一個一個指着名字研究對策,商量了半天,江騰鶴道:“玉皇閣儀典之後,還要繼續走動啊。”
趙然對此深表贊同,以上次真師堂議事爲例,若是到場十三名真師,就必須至少獲取七人同意,樓觀派要想拿下鬆藩,當真是任重而道遠啊。
但江騰鶴卻頗爲振奮,道:“這樣,咱們先去見一見杜師兄。”
江騰鶴口中的“杜師兄”,便是身爲華雲館長老之一的杜子騰。當年傳真天師杜光庭飛昇後,杜氏子弟分爲兩脈,一脈去了天台山,建靈墟閣,佔了浙省,一脈留在四川,便是飧和閣。
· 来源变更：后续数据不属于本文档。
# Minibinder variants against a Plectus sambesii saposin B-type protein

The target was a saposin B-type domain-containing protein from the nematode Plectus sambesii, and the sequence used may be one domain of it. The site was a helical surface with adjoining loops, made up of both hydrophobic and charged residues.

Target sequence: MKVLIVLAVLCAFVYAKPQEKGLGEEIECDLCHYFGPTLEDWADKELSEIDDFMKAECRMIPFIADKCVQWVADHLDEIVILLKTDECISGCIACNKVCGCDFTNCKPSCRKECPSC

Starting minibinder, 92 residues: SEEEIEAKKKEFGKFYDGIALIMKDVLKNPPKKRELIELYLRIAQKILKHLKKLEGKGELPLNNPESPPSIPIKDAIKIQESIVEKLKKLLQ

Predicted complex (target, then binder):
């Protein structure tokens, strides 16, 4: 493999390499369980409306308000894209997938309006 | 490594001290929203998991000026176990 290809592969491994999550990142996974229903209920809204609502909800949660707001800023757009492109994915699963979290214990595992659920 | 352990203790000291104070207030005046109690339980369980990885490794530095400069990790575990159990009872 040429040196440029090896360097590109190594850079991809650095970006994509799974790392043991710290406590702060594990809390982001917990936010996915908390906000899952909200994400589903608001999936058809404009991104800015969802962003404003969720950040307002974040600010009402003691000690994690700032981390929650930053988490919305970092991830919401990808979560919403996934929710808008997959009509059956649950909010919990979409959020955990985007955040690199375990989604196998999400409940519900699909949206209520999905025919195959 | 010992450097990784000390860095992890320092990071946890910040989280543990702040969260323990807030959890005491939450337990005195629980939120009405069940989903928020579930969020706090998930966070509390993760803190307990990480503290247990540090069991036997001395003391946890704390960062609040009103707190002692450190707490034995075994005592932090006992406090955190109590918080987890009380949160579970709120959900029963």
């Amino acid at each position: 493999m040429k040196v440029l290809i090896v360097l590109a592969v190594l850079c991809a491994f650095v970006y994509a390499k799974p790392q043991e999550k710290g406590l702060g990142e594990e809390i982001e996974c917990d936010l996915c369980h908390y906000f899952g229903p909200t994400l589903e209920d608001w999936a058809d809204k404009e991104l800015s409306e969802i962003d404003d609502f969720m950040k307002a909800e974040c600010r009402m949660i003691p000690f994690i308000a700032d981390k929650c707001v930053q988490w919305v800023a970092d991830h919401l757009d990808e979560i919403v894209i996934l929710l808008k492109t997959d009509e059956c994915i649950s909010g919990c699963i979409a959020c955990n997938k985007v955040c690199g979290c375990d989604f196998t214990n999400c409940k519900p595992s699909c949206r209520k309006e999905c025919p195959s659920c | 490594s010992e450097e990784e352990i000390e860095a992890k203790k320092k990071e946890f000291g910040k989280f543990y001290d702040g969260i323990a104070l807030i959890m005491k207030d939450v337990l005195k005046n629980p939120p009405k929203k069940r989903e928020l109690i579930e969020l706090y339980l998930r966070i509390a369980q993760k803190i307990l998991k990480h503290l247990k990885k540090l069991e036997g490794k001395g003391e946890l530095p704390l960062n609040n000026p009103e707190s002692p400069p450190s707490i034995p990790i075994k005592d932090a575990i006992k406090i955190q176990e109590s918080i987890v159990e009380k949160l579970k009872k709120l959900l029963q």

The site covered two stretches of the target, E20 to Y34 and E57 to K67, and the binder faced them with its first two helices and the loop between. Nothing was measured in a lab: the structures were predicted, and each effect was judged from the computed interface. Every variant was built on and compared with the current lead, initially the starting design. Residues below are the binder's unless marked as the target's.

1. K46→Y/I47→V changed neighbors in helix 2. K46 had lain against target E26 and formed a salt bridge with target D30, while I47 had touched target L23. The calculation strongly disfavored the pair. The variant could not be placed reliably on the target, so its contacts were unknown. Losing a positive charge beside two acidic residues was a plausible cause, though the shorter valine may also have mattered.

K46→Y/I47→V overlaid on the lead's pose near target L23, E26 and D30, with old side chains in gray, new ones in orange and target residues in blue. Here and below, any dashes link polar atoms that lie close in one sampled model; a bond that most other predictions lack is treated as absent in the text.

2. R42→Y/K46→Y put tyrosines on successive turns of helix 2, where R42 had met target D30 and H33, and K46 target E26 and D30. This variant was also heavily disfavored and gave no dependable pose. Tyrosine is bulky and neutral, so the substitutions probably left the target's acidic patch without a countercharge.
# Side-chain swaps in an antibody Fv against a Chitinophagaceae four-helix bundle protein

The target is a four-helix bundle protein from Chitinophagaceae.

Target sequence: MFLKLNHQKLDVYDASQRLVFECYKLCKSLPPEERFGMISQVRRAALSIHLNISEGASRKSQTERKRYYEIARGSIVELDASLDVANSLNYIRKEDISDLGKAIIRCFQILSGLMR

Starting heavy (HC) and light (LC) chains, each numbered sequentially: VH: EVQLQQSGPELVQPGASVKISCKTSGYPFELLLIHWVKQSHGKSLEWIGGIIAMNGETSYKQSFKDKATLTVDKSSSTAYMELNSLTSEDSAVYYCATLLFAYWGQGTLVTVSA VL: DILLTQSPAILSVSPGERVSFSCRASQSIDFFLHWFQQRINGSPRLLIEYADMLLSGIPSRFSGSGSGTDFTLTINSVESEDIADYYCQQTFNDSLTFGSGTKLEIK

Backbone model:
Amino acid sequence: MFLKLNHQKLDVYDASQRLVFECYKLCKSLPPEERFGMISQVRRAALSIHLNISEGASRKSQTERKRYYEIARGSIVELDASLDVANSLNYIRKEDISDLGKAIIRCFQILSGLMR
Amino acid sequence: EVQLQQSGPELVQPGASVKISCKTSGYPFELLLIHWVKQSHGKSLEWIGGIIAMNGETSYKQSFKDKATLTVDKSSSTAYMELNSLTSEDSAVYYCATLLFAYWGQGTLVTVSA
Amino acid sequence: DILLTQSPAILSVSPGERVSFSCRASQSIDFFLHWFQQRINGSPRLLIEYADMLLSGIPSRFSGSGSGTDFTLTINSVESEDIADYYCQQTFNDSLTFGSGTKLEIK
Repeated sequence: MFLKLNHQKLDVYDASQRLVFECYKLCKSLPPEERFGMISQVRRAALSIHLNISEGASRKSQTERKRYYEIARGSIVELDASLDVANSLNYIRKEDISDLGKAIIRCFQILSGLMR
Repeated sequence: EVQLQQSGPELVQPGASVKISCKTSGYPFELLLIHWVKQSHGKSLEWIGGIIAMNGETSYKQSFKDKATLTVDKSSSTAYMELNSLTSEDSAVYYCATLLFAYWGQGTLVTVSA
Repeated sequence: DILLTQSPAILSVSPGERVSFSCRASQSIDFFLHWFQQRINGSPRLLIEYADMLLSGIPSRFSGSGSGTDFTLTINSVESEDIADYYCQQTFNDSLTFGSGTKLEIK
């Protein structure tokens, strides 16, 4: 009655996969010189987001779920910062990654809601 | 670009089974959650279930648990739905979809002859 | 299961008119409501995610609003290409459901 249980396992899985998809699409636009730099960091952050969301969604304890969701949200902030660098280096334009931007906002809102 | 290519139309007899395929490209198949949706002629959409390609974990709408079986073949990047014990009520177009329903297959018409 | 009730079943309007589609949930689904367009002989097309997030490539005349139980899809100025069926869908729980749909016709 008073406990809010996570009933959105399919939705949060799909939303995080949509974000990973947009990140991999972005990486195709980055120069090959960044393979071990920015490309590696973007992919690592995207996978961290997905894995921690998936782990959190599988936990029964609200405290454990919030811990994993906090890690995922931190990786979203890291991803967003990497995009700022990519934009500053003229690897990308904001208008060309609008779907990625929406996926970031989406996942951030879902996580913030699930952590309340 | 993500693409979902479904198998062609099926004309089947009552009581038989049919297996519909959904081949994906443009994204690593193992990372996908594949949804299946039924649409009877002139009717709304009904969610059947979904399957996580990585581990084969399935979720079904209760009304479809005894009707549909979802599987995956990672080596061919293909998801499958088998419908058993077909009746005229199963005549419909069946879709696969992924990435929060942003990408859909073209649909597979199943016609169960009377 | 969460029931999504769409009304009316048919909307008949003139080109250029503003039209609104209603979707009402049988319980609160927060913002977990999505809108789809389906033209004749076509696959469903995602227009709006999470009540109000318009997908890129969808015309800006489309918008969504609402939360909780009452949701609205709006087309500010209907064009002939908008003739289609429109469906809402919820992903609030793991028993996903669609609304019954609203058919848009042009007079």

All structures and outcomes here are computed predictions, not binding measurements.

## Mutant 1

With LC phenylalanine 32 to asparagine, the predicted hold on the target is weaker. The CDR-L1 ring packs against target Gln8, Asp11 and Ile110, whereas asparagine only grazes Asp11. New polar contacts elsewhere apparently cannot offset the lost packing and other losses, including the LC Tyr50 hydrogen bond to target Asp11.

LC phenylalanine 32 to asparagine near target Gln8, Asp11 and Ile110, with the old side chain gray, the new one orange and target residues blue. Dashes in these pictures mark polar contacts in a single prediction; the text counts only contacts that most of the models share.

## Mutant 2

杜氏子弟已經佔了一省,真師堂是不可能任其再佔鬆藩的。而華雲館又如此之“擁擠”,想必飧和閣的杜子騰巴不得樓觀一脈搬遷出去吧。故此,雙方應該在這件事情上是天然盟友的關係。
華雲山的後山中有十多處小洞天,杜子騰長老也分到了一處,但此刻卻沒在其中,於是江騰鶴攜趙然出了後山,徑直前往飧和閣。
杜子騰正在飧和閣中,見了江騰鶴和趙然師徒,笑着過來招呼:“江師弟,趙師侄,今日怎麼有空一起來我飧和閣啊?”
江騰鶴抱拳道:“正有要事,想請杜師兄幫忙。”
杜子騰道:“說幫忙就太客氣了,這次能夠前往玉皇閣觀禮,還是沾了你靈劍閣的福氣,但凡我能做到的,儘管開口。”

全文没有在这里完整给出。